Em um domingo paulistano, logo após a derrota das eleições diretas, Ulysses reuniu mais uma vez em sua casa os que estiveram com ele no combate persistente contra a ditadura. Vou invocar aqui o testemunho dos meus amigos João Manuel Cardoso de Mello, Luciano Coutinho e José Gregori. Não me recordo da presença de Fernando Henrique.

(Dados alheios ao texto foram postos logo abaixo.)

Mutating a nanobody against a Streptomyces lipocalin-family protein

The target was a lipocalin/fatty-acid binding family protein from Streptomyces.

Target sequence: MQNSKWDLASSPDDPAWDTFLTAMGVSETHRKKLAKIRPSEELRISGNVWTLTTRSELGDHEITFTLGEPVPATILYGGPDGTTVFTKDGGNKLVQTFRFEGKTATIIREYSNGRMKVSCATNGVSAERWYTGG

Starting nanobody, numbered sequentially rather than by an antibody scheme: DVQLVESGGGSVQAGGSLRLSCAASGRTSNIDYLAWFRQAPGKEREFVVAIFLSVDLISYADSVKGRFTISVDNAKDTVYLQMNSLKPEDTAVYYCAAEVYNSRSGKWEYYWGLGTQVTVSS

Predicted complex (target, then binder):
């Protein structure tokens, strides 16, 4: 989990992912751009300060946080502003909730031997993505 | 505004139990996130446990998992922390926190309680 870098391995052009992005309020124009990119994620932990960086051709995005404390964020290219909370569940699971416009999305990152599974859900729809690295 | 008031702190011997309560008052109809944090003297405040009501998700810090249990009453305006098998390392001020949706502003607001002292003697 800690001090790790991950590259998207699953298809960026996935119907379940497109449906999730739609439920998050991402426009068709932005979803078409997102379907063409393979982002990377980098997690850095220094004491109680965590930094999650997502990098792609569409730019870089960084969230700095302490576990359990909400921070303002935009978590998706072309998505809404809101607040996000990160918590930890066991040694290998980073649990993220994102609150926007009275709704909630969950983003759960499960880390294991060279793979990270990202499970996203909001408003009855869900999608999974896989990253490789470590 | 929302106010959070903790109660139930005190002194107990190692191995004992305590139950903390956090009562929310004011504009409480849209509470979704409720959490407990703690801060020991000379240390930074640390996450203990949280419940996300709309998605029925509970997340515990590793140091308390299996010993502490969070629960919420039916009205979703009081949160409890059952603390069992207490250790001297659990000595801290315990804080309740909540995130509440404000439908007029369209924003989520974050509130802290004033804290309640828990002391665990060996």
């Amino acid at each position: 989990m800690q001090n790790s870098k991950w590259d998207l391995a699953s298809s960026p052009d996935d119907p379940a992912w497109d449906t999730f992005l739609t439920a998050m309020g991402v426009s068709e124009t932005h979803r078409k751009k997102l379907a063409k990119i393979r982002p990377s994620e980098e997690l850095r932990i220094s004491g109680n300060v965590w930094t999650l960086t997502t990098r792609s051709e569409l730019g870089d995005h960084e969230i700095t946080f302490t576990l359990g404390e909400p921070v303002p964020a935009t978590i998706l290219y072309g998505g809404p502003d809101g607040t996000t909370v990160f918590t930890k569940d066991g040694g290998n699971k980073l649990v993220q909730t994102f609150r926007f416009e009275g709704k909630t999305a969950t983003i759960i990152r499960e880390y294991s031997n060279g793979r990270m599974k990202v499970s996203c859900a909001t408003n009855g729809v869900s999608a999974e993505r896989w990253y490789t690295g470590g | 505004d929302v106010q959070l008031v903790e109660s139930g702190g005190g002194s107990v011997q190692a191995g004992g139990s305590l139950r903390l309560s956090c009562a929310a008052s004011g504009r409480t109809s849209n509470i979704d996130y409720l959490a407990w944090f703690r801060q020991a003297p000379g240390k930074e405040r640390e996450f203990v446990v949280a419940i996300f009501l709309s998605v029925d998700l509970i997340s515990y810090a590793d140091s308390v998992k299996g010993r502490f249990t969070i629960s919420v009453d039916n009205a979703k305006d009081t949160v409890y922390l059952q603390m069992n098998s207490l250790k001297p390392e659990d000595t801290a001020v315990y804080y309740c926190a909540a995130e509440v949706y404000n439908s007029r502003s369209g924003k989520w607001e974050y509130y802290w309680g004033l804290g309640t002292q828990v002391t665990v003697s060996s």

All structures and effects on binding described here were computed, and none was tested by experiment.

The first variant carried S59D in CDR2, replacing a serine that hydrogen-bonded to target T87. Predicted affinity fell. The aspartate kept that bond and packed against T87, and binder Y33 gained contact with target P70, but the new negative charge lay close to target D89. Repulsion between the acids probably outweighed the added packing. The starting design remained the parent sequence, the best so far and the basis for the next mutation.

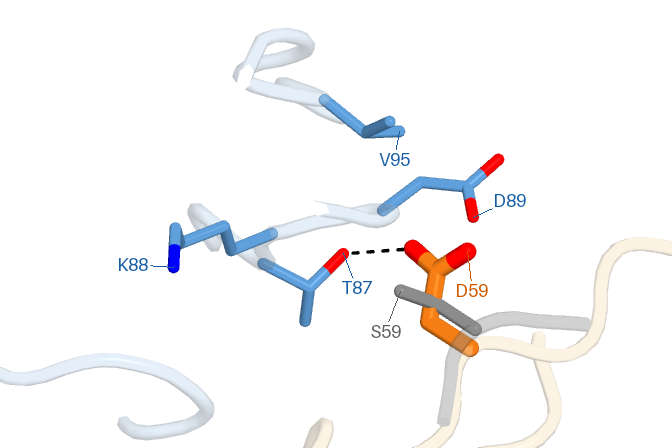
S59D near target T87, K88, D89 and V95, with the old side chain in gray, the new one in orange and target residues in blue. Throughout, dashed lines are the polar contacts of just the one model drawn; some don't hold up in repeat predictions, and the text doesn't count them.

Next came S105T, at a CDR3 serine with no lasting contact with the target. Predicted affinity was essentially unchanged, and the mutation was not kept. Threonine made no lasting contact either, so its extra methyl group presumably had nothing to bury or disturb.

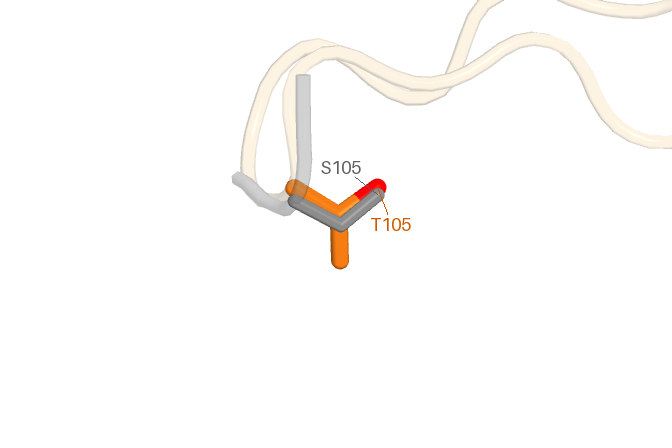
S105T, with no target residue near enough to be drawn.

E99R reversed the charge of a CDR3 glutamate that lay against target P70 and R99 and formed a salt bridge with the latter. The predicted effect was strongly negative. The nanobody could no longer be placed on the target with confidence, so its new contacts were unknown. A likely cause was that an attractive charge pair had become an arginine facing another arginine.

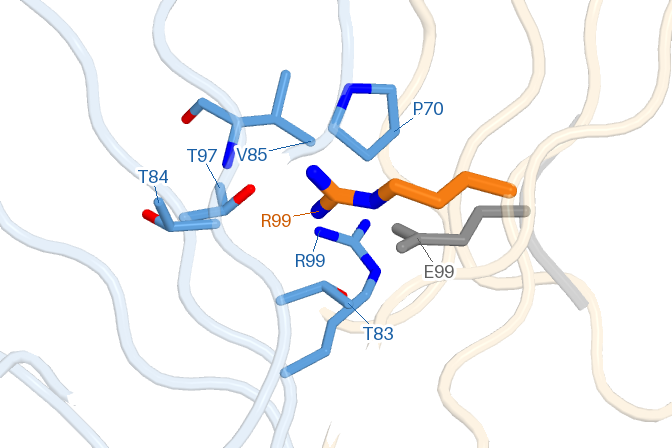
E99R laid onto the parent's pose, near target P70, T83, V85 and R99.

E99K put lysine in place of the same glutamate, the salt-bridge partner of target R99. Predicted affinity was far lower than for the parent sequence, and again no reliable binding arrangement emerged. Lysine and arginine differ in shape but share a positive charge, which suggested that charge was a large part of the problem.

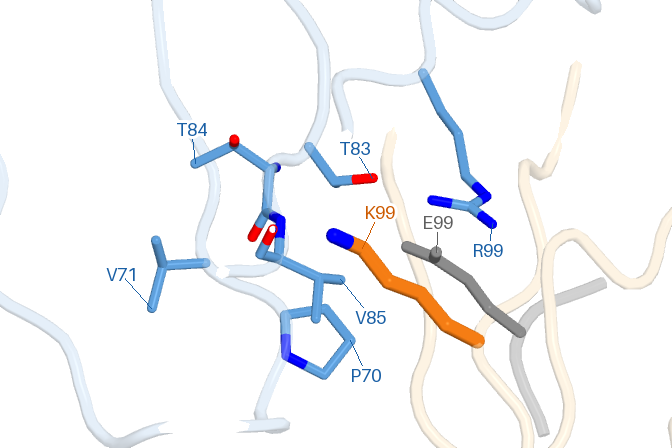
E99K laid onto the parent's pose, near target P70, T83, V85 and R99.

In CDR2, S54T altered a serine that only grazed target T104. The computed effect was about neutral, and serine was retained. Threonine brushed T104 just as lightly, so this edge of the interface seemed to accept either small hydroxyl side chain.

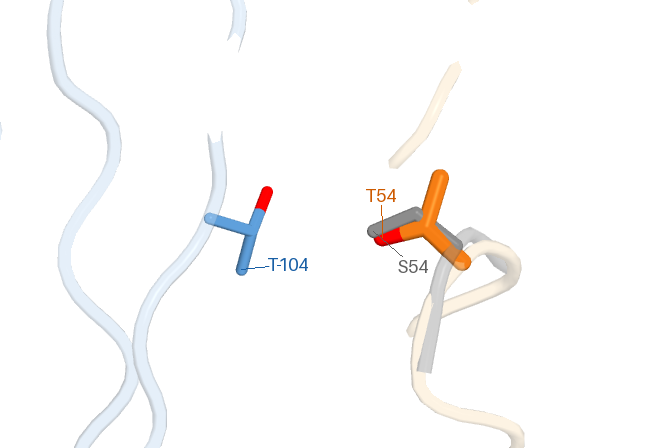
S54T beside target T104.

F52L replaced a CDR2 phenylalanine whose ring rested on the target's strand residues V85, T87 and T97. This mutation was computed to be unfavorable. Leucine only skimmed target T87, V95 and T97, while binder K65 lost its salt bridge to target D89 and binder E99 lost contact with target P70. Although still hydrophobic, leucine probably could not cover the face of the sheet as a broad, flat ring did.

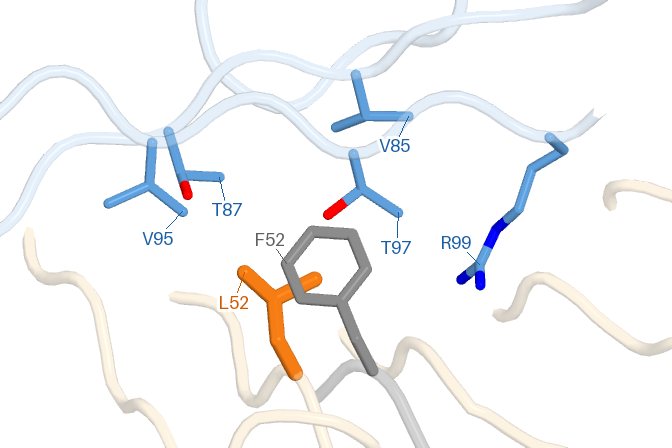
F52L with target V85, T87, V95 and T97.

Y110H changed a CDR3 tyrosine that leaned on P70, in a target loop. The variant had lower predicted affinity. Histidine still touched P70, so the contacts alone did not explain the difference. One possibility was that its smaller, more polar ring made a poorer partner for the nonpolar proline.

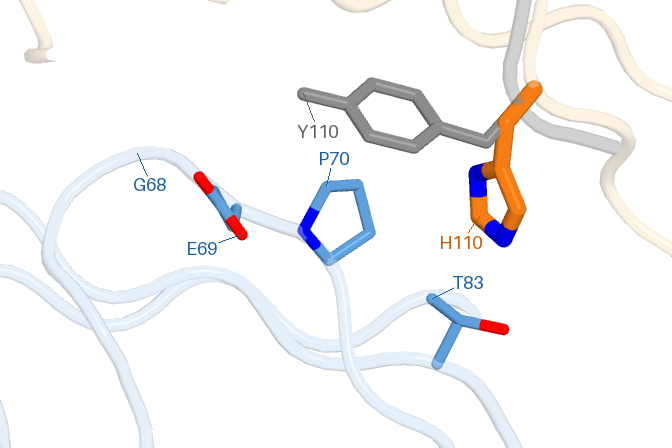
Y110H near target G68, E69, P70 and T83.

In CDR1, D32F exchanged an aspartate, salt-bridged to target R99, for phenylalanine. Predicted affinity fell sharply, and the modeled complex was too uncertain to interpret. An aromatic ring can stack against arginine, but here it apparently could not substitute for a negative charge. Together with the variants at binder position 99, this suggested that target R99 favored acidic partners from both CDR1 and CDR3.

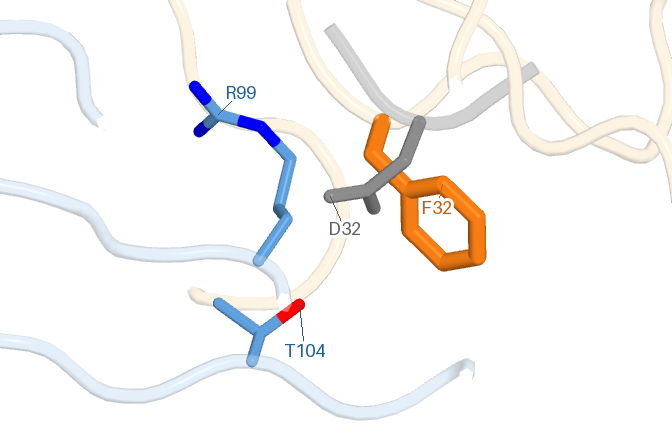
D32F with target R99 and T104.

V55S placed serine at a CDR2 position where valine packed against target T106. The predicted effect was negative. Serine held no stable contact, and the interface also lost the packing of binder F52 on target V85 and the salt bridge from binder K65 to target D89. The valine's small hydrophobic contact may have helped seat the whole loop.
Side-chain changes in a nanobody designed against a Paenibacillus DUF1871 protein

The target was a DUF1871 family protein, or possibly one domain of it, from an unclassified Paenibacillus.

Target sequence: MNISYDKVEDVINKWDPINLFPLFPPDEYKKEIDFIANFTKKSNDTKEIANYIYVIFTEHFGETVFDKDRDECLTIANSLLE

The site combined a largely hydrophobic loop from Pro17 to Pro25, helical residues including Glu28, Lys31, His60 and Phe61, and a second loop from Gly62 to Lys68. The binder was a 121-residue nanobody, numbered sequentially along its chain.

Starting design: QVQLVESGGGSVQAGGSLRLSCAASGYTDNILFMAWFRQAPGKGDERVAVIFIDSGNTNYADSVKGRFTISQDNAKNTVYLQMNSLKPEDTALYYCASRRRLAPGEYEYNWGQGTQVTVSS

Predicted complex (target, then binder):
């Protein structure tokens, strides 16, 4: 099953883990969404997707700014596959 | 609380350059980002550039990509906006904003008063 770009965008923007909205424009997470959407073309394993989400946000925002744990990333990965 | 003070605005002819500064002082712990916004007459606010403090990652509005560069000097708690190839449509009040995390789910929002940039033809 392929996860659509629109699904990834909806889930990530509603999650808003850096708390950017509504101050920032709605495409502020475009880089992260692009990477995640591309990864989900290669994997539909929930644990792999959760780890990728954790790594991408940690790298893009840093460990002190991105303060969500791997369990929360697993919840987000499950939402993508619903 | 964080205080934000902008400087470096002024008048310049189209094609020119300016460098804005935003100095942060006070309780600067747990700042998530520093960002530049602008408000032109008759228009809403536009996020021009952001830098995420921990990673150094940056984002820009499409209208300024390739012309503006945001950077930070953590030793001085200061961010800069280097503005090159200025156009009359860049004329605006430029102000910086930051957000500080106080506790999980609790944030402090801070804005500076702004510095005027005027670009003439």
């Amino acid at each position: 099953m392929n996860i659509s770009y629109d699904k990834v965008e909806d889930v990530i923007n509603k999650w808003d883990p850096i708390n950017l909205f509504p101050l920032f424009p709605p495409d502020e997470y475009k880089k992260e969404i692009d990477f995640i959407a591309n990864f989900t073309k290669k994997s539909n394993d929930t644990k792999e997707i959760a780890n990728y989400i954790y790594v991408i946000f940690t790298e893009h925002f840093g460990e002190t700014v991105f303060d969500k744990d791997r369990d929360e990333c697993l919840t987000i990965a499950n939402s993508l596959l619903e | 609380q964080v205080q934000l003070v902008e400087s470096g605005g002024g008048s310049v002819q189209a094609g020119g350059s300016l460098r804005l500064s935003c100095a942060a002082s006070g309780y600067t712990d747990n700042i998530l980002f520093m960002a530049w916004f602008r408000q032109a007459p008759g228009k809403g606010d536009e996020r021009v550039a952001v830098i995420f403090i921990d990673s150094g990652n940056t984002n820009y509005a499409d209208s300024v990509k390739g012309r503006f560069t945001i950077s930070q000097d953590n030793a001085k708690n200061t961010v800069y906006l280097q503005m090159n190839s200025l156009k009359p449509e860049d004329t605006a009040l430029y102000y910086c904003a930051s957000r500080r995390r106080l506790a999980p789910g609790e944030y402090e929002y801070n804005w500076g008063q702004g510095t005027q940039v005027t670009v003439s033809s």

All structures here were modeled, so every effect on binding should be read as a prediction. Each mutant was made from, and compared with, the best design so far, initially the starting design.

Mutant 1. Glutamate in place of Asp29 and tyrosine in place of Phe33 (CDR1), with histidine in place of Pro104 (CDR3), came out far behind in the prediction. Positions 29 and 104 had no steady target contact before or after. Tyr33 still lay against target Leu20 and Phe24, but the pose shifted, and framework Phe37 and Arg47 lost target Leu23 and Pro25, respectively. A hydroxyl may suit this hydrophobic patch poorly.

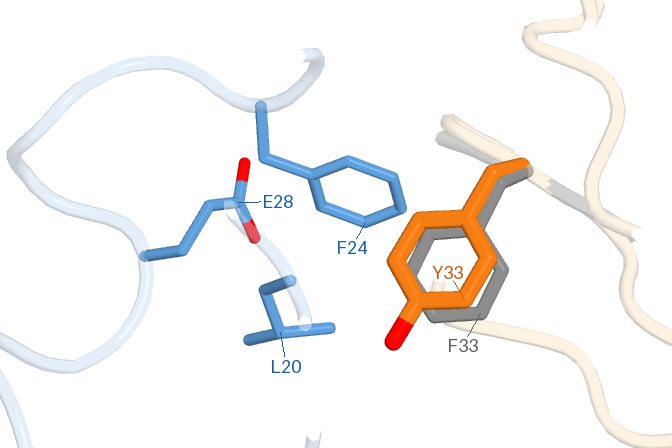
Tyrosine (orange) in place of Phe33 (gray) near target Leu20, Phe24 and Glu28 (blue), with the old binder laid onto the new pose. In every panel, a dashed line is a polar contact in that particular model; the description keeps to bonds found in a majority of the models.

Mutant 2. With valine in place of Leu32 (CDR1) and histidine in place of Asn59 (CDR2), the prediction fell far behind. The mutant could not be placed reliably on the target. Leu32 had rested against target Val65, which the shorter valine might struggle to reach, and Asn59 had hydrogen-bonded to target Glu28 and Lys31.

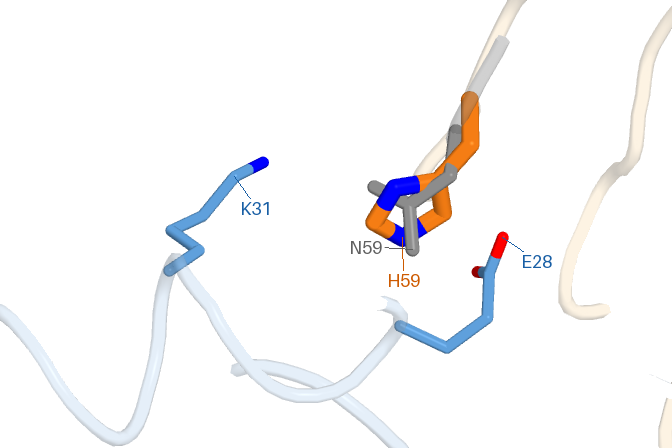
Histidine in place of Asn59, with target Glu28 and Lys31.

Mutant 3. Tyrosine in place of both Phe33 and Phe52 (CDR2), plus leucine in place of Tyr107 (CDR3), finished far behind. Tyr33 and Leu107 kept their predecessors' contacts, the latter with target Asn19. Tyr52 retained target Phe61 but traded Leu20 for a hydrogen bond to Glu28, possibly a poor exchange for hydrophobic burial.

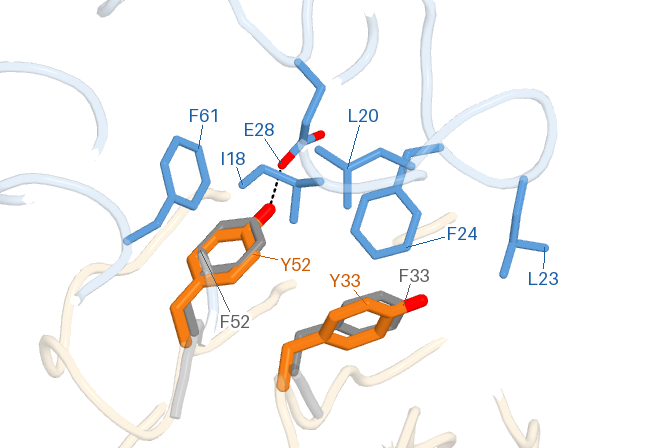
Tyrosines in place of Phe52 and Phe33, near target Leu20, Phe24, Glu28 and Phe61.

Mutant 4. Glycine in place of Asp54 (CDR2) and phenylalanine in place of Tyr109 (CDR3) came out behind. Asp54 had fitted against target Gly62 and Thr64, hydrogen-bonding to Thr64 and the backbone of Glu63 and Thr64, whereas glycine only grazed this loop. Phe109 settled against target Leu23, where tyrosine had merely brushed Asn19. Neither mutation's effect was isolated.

Ulysses levantou-se e respondeu aos que imaginavam convencê-lo das conveniências da disputa no Colégio Eleitoral. Dentre tantas guardei as frases que provocaram lágrimas em sua mulher, Dona Mora, sentada num sofá mais distante da pequena aglomeração de companheiros de seu marido. “Para o Colégio Eleitoral eu não vou. Seria uma facada nas costas do povo que se mobilizou nas praças e nas ruas para participar dos comícios pelas Diretas Já. Digo a vocês, a conquista da democracia não será completa sem a manifestação da vontade popular.”
A campanha popular das Diretas foi derrotada com a cumplicidade de muitos que estavam na oposição, mas temiam a “radicalidade” de um governo eleito pelo povo. Por isso, os náufragos do regime militar conseguiram chegar até a praia, acolhidos pelo bote salva-vidas capitaneado pela turma do deixa-disso.
Apesar da campanha pelas Diretas ter conseguido forte mobilização popular, não foi capaz de vencer as casamatas do poder real que, desde sempre, comandam a política brasileira. Essa turma não tem o hábito de dar refresco ao inimigo. Em suas fileiras abrigam-se os liberais que vivem dos favores do Estado, as burocracias supostamente meritocráticas que mal toleram a soberania popular. A democracia do patriciado e de seus acólitos estabelece limites para as liberdades e respeito aos princípios jurídicos. Eles devem ser respeitados se o povaréu não botar as manguinhas de fora.
Às vésperas das tentativas do segundo assassinato da soberania popular, não posso negar ao improvável leitor as palavras de Ulysses Guimarães na sessão de promulgação da Carta Magna: “A sociedade foi Rubens Paiva, não os facínoras que o mataram. Foi a sociedade, mobilizada nos colossais comícios das Diretas Já, que, pela transição e pela mudança, derrotou o Estado usurpador. Termino com as palavras com que comecei esta fala: a Nação quer mudar. A Nação deve mudar. A Nação vai mudar. A Constituição pretende ser a voz, a letra, a vontade política da sociedade rumo à mudança. Que a promulgação seja nosso grito: Mudar para vencer! Muda, Brasil!”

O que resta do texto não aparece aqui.